*ACTIVITY:* Using the data below, print exactly the line with "As a variant", the line with "The Y2W/E20D/R78H variant, set", and every line between them, but none of the pictures.
*** RECORDS ***
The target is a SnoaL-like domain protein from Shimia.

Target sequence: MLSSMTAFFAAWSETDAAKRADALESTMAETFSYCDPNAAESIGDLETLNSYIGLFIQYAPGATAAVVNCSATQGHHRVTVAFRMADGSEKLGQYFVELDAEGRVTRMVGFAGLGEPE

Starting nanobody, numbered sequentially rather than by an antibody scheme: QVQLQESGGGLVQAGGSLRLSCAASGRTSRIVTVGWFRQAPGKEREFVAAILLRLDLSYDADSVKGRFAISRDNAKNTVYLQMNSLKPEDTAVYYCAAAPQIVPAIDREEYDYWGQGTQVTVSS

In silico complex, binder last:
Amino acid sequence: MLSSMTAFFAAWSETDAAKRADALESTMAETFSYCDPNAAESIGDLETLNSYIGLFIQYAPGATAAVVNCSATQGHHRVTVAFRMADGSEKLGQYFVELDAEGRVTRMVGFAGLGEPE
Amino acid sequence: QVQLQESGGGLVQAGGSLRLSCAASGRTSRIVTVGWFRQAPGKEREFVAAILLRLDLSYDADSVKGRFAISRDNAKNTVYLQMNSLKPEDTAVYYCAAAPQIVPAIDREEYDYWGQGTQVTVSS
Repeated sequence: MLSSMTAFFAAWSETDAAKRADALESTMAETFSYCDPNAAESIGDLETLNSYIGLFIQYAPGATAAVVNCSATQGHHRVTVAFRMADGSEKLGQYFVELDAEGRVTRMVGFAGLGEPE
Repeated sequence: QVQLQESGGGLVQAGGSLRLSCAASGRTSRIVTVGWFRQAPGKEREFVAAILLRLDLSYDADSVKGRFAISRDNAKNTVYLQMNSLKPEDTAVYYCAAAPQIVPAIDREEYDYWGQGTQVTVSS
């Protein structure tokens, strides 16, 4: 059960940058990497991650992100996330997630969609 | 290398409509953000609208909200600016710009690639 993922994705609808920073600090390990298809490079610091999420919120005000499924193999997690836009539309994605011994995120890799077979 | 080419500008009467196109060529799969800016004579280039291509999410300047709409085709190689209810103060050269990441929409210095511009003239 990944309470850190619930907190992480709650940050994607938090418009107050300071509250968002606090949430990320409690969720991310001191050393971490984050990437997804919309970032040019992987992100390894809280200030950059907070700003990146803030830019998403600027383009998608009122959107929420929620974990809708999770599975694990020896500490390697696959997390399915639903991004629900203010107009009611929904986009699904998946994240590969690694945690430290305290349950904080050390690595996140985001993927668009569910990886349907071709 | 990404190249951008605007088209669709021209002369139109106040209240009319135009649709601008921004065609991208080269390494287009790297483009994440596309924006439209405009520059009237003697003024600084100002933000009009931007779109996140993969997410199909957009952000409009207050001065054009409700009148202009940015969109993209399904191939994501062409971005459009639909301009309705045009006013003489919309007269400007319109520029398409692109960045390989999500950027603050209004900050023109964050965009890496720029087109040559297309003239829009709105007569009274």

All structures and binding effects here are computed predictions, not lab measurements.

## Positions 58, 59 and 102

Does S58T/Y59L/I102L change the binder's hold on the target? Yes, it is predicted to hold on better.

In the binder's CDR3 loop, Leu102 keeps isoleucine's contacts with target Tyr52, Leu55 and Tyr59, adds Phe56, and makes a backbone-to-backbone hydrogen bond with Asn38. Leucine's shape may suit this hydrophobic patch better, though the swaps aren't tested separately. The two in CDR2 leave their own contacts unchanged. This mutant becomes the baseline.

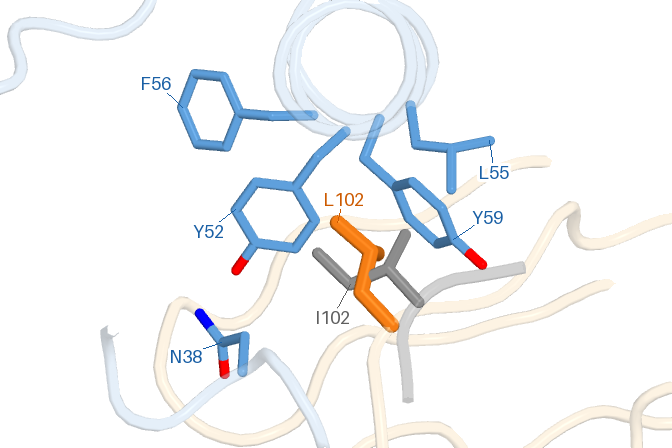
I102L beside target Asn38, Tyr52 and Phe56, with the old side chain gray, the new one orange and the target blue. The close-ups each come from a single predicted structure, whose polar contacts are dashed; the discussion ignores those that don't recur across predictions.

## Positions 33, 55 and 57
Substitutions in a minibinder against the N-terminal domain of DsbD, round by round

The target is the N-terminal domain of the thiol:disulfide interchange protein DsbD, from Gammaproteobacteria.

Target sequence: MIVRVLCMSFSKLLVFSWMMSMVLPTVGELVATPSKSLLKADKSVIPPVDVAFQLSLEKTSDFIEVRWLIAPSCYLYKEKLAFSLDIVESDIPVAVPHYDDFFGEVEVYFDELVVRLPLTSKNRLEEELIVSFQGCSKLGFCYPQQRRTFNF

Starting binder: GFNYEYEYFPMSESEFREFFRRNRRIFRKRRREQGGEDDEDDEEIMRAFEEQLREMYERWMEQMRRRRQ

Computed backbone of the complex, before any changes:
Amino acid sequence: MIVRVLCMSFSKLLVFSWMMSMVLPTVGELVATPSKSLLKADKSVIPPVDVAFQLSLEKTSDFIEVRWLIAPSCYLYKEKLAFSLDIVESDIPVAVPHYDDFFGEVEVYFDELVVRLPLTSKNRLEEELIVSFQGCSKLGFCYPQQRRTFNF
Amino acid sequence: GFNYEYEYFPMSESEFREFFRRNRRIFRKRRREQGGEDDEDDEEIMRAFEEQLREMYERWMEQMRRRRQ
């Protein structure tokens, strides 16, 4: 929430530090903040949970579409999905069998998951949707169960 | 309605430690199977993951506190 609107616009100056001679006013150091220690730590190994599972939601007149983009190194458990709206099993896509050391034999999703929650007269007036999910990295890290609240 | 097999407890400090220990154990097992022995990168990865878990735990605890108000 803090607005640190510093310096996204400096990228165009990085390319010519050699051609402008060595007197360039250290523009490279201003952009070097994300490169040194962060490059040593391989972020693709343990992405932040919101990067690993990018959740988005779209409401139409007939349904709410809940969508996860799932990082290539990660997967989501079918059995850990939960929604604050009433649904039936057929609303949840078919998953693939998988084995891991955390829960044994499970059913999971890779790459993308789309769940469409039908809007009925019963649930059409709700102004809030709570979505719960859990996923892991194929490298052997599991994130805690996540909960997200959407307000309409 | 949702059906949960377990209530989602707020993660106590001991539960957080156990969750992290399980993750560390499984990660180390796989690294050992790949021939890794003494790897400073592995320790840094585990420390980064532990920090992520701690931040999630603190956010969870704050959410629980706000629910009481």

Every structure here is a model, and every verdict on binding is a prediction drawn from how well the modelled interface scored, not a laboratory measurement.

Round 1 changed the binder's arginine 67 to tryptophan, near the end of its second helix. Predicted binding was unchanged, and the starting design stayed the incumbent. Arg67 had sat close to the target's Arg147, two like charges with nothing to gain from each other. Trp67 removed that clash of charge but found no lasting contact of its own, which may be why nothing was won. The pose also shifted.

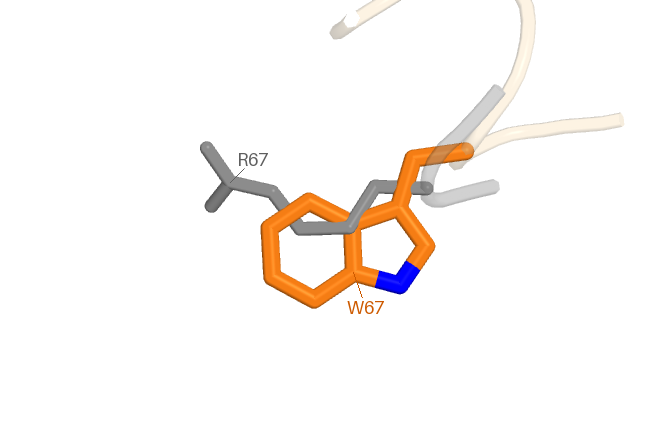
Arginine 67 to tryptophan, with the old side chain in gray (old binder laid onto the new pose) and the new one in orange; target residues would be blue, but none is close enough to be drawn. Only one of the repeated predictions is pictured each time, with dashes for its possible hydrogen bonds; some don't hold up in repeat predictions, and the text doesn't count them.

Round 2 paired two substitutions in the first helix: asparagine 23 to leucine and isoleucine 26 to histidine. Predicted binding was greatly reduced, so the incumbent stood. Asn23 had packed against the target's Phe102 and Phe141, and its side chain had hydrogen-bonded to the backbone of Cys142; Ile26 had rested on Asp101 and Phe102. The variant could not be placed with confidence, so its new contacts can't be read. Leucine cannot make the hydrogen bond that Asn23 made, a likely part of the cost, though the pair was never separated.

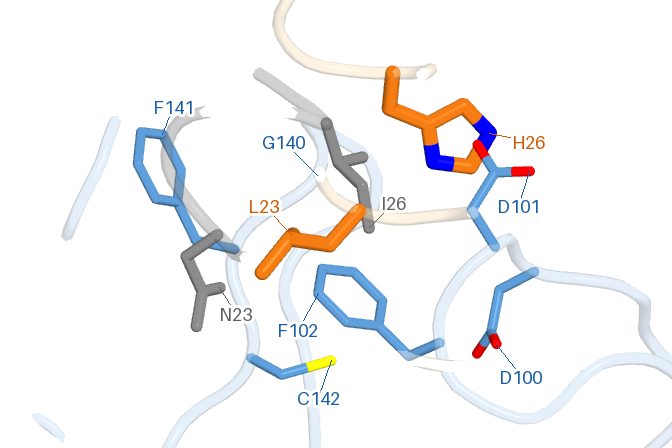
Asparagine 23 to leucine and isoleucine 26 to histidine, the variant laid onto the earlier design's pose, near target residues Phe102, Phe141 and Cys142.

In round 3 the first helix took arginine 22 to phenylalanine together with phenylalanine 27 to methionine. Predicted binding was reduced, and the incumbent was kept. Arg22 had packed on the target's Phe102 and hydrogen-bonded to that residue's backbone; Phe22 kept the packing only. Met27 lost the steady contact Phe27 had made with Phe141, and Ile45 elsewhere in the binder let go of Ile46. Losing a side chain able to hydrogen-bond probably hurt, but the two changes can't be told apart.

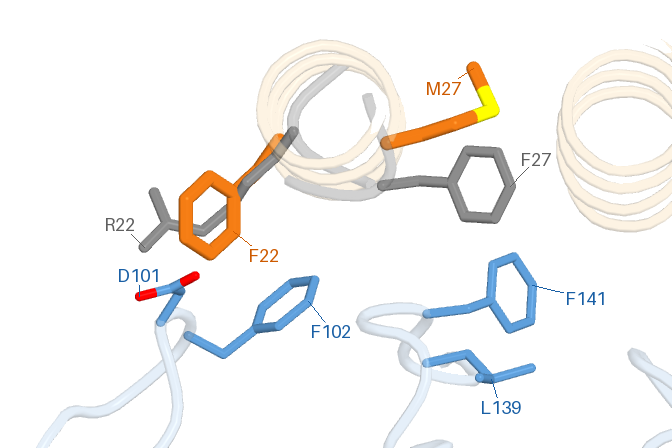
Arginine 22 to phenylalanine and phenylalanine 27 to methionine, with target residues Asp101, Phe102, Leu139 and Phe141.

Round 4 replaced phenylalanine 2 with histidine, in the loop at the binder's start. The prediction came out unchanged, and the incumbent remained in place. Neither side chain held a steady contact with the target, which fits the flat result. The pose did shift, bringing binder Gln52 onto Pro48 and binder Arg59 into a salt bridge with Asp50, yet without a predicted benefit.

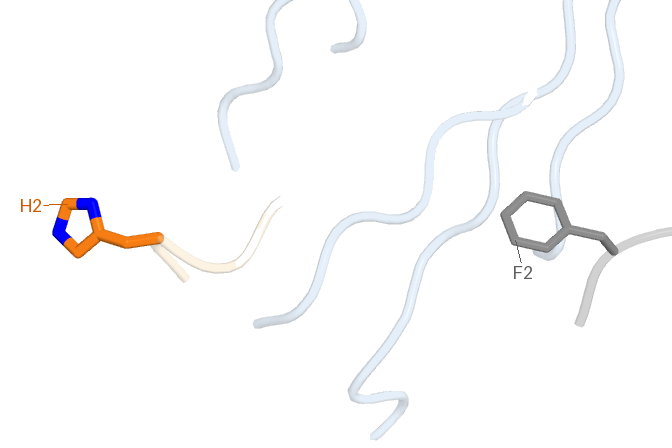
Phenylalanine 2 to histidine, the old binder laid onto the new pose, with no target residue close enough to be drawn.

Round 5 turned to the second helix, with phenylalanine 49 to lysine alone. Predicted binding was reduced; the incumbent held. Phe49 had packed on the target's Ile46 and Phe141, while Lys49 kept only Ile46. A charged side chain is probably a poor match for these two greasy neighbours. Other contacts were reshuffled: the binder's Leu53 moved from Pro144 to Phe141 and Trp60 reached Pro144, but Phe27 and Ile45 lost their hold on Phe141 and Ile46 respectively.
***
*** RECORDS ***
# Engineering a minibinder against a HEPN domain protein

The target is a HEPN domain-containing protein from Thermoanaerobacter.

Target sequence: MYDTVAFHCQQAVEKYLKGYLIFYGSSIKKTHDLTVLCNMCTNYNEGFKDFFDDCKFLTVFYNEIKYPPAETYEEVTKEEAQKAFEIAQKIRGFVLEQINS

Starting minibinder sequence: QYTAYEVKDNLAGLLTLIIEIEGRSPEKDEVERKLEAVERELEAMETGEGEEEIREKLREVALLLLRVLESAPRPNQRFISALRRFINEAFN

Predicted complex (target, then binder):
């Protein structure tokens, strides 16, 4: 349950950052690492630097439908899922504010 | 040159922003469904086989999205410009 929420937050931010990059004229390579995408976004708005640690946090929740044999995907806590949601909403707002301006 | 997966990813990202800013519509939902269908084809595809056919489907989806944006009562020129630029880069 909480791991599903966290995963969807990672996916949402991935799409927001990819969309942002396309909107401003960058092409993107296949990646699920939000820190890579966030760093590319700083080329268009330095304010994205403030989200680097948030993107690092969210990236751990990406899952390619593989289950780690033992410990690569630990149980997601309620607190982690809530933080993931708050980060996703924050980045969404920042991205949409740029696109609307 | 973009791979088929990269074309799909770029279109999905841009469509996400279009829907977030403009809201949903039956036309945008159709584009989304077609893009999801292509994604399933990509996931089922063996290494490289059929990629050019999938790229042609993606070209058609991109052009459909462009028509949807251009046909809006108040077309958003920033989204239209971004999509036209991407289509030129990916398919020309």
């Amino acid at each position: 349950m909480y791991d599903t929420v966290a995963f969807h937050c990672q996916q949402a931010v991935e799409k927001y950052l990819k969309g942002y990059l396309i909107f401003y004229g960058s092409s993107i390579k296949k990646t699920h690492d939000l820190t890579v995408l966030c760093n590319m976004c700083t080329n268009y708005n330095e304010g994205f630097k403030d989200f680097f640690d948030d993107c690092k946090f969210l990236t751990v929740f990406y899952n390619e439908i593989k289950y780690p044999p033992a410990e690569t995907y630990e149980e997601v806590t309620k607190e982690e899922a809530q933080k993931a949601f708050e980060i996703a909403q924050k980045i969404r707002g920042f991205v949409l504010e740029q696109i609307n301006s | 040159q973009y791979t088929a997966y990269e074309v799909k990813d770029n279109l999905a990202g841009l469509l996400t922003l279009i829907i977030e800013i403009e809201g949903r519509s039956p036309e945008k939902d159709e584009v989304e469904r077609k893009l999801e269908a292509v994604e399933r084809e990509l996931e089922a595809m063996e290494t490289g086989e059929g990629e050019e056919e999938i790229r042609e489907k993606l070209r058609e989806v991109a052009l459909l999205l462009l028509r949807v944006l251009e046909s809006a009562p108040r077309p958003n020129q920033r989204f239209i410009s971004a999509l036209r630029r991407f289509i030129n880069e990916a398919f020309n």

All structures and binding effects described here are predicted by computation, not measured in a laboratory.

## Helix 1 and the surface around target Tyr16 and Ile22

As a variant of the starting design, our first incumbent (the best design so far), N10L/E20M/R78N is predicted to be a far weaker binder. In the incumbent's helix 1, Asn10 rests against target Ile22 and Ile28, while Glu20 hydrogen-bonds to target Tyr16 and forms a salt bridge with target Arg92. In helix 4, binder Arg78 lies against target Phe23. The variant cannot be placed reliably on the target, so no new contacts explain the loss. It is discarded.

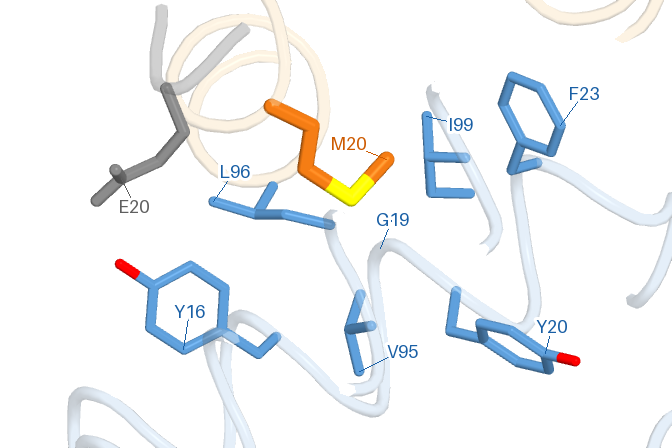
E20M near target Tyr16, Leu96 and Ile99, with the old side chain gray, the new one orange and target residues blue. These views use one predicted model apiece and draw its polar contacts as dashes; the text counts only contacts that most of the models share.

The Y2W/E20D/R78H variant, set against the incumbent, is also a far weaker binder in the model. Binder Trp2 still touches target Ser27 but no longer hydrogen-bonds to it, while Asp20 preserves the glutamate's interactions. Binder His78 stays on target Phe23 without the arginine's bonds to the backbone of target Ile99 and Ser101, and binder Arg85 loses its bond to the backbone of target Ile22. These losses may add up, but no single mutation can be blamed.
***
*PROBLEM SOLUTION:*
As a variant of the starting design, our first incumbent (the best design so far), N10L/E20M/R78N is predicted to be a far weaker binder. In the incumbent's helix 1, Asn10 rests against target Ile22 and Ile28, while Glu20 hydrogen-bonds to target Tyr16 and forms a salt bridge with target Arg92. In helix 4, binder Arg78 lies against target Phe23. The variant cannot be placed reliably on the target, so no new contacts explain the loss. It is discarded.

E20M near target Tyr16, Leu96 and Ile99, with the old side chain gray, the new one orange and target residues blue. These views use one predicted model apiece and draw its polar contacts as dashes; the text counts only contacts that most of the models share.

The Y2W/E20D/R78H variant, set against the incumbent, is also a far weaker binder in the model. Binder Trp2 still touches target Ser27 but no longer hydrogen-bonds to it, while Asp20 preserves the glutamate's interactions. Binder His78 stays on target Phe23 without the arginine's bonds to the backbone of target Ile99 and Ser101, and binder Arg85 loses its bond to the backbone of target Ile22. These losses may add up, but no single mutation can be blamed.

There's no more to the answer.